Bu yazıyı yazarken şunu düşünenler olabilir. "Kayserili sende durumu kendine göre ayarlayıp yorum yapmışın, hadi oradan" diyen kardeşlerimiz bu sezon boyunca gazetemiz sitesinden özellikle son 4 haftada Hes Kablo Kayserispor için yaptığım yorumlara bakarlarsa çuvaldızı kendime, iğneyi karşımdakine batırdığımı görüp benim adalet çığlığıma daha bir dikkatle kulak verirler.  Hep dedim ki" ne olur son haftalarda son dakikalarda kaybedilen 1 puanı hafife almayın. Bir puan bile bu şehrin en büyük sosyal faaliyetinin bitimi veya devamı olabilir" dedim.

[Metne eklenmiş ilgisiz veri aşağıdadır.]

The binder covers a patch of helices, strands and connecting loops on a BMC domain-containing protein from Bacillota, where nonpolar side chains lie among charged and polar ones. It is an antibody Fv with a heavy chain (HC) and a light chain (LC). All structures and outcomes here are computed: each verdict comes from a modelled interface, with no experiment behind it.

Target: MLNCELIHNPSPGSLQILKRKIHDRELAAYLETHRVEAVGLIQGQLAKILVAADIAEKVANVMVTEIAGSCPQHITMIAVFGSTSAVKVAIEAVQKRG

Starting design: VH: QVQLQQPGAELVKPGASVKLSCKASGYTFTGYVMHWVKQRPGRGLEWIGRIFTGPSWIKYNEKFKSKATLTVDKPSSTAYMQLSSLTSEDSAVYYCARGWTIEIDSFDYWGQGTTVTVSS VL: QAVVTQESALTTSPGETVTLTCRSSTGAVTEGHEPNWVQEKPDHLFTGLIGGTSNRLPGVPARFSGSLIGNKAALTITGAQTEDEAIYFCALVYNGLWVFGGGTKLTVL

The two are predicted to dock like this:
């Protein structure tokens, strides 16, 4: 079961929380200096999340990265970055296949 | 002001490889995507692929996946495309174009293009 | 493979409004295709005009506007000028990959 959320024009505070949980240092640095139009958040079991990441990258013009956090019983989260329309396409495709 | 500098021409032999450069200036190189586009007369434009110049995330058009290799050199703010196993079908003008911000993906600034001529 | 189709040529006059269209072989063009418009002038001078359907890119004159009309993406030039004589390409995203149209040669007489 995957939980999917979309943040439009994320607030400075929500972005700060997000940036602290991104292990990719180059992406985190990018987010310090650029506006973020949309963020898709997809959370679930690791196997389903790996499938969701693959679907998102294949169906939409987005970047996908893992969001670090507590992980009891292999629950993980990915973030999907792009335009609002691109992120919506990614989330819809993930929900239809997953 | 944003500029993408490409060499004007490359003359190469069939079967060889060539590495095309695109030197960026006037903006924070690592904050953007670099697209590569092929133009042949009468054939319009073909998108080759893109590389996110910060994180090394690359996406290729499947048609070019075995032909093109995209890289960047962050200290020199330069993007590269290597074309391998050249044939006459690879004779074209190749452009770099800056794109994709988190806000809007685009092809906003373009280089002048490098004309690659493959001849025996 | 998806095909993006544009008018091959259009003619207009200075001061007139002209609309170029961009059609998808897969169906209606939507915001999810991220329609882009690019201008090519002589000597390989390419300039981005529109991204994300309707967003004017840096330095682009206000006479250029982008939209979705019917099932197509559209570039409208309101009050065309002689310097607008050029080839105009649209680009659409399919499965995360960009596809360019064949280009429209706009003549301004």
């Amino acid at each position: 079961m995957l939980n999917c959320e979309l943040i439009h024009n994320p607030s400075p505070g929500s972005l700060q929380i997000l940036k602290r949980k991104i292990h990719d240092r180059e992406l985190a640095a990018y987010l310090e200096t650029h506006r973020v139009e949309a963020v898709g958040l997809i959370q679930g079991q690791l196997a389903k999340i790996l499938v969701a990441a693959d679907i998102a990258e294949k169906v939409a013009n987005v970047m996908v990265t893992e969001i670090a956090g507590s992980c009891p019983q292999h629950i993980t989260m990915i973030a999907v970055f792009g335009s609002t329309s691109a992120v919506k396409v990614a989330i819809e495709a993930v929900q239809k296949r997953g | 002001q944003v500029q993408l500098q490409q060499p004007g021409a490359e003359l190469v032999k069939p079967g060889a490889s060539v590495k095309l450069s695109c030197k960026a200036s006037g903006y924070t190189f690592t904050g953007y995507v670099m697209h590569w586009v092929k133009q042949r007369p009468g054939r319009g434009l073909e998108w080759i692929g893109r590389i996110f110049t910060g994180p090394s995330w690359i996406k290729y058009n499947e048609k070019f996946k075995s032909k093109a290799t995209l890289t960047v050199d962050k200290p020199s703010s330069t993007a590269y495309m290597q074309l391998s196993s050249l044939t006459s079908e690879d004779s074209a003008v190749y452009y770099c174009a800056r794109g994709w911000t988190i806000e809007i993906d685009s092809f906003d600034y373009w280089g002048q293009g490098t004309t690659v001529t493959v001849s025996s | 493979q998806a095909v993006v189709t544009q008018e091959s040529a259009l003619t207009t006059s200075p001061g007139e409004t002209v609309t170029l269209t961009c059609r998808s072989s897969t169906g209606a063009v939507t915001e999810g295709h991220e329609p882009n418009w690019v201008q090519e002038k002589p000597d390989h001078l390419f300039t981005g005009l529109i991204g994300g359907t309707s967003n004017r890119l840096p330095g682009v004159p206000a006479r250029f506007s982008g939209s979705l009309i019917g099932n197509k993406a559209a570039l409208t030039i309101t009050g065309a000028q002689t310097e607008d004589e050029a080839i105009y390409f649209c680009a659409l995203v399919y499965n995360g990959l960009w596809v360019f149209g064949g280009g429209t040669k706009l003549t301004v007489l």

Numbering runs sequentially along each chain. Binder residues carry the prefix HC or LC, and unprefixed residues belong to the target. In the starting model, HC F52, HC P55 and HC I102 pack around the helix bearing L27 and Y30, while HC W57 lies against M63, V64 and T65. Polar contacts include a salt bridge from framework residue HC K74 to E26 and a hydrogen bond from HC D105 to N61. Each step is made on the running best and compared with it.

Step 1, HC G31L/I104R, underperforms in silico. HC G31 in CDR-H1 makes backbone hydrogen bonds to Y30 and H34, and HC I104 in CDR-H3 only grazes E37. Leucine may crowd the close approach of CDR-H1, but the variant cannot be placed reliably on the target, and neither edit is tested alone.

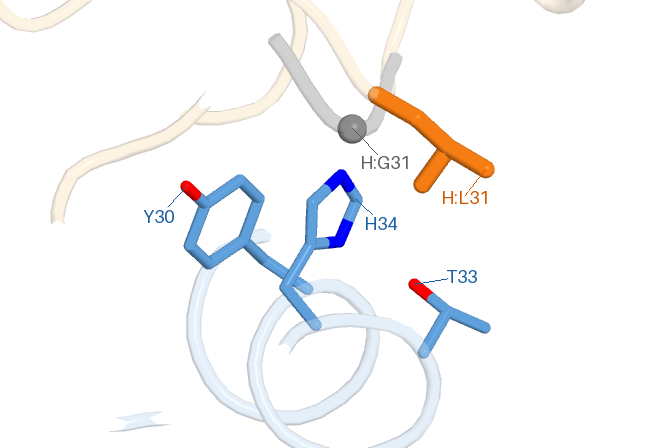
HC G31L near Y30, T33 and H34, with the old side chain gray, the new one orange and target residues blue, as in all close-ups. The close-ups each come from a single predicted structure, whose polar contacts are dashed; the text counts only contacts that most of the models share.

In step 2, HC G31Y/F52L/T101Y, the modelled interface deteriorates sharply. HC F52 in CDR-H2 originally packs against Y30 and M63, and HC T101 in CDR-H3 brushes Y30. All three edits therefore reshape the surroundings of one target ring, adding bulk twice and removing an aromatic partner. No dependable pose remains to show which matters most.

Hiç bir duygusallık yaşamadan yeri geldi rakiplerin aldığı puanları ayakta alkışlayarak yazı yazdım bundan da hiç gocunmadım. Çünkü o yazıyı kaleme alırken hep vicdanımın sesini dinledim. Rize –Kayseri maçında baltayı hep Kayserispor aleyhine kullandım. "Kendin ettin 

kendin buldun, son dakikada 2 gol yemeyeceksin" dedim. Aynı mahiyette bir eleştiriyi de Fenerbahçe maçı sonrasında yaptım, hiçte duygusal olmadım. Tabi ki ben Kayserispor taraftarı bir spor yazarıyım ama kara vicdanlı bir spor yazarı değilim. "Nasıl ki senin Kayseri için beklentin varsa diğer şehirlerinde kendi takımlarından beklentileri var, el vicdan ile yazılarını yaz diye kendime övüt verdim.

Ama şimdi 1,5 milyon nüfuslu bir kentin 90 dakikada yargısız infaz edilmesine başkaldırıyorum. Geçmişte kendim ettim kendim buldum diye sessizce oturduğum yerden bugün hançer yarası ile feryat edip yere yığılıyorum. Vallahide billahi de Hes Kablo Kayserispor maçında Cüneyt Çakır, Halil Umut Meler ve Tarık Ongun cinayet işlediler.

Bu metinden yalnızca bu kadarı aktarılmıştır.